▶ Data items
- - -

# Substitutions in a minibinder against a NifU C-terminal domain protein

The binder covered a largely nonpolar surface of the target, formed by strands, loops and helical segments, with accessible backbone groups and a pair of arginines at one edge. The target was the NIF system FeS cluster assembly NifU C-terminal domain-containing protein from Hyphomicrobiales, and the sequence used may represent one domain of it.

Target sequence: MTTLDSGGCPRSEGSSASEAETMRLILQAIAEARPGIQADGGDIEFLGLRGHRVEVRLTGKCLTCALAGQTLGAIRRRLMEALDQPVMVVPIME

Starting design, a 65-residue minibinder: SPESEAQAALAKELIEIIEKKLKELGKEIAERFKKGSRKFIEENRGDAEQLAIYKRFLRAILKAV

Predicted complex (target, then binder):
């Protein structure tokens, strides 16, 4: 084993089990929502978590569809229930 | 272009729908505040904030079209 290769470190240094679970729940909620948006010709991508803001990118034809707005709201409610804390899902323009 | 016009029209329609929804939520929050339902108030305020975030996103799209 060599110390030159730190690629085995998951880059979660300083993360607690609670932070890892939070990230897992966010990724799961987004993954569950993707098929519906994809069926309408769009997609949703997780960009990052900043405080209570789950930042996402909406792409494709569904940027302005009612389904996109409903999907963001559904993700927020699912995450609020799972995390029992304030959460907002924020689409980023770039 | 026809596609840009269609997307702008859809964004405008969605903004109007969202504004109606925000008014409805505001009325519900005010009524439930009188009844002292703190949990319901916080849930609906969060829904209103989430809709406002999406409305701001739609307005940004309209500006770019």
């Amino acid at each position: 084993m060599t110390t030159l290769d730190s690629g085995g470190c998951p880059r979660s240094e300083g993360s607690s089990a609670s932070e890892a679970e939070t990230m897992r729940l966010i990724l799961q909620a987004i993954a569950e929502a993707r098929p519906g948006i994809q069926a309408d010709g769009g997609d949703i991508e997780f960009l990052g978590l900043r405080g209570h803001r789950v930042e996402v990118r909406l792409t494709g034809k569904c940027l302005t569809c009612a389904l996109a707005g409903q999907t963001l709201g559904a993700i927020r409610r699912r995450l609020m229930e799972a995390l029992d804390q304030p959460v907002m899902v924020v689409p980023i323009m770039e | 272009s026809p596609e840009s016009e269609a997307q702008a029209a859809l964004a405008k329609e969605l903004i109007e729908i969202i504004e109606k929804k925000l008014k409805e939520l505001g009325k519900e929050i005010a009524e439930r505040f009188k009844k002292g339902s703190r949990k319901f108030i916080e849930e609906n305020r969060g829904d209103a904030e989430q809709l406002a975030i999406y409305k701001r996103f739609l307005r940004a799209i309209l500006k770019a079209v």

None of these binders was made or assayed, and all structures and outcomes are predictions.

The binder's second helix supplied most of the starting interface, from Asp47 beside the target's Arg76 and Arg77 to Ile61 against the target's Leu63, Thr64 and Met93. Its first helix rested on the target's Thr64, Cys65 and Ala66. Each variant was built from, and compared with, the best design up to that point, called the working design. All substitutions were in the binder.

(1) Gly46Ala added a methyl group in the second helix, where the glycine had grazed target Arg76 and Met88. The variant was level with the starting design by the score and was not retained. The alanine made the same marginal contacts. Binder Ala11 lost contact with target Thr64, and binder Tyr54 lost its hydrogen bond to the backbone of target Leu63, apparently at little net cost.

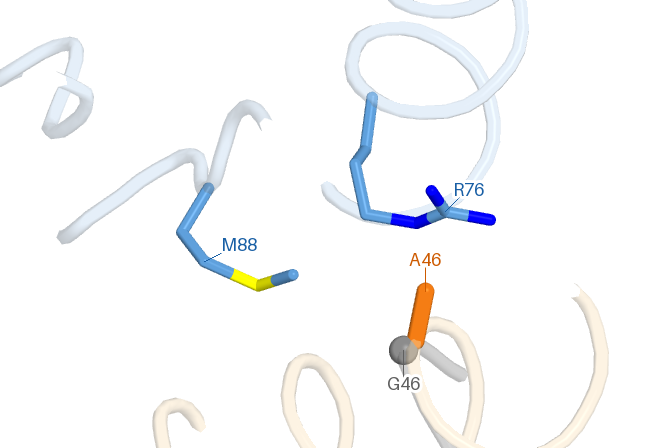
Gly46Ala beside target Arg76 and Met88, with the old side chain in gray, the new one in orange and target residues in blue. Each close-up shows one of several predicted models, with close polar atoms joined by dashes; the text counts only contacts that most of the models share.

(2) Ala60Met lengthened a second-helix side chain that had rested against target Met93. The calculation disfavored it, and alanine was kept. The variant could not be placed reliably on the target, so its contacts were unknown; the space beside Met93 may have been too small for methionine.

- - -

▶ Exercise brief
Taking the records from the top, repeat each line exactly until you have repeated the line that contains "structure tokens, strides".

▶ Response
# Substitutions in a minibinder against a NifU C-terminal domain protein

The binder covered a largely nonpolar surface of the target, formed by strands, loops and helical segments, with accessible backbone groups and a pair of arginines at one edge. The target was the NIF system FeS cluster assembly NifU C-terminal domain-containing protein from Hyphomicrobiales, and the sequence used may represent one domain of it.

Target sequence: MTTLDSGGCPRSEGSSASEAETMRLILQAIAEARPGIQADGGDIEFLGLRGHRVEVRLTGKCLTCALAGQTLGAIRRRLMEALDQPVMVVPIME

Starting design, a 65-residue minibinder: SPESEAQAALAKELIEIIEKKLKELGKEIAERFKKGSRKFIEENRGDAEQLAIYKRFLRAILKAV

Predicted complex (target, then binder):
């Protein structure tokens, strides 16, 4: 084993089990929502978590569809229930 | 272009729908505040904030079209 290769470190240094679970729940909620948006010709991508803001990118034809707005709201409610804390899902323009 | 016009029209329609929804939520929050339902108030305020975030996103799209 060599110390030159730190690629085995998951880059979660300083993360607690609670932070890892939070990230897992966010990724799961987004993954569950993707098929519906994809069926309408769009997609949703997780960009990052900043405080209570789950930042996402909406792409494709569904940027302005009612389904996109409903999907963001559904993700927020699912995450609020799972995390029992304030959460907002924020689409980023770039 | 026809596609840009269609997307702008859809964004405008969605903004109007969202504004109606925000008014409805505001009325519900005010009524439930009188009844002292703190949990319901916080849930609906969060829904209103989430809709406002999406409305701001739609307005940004309209500006770019």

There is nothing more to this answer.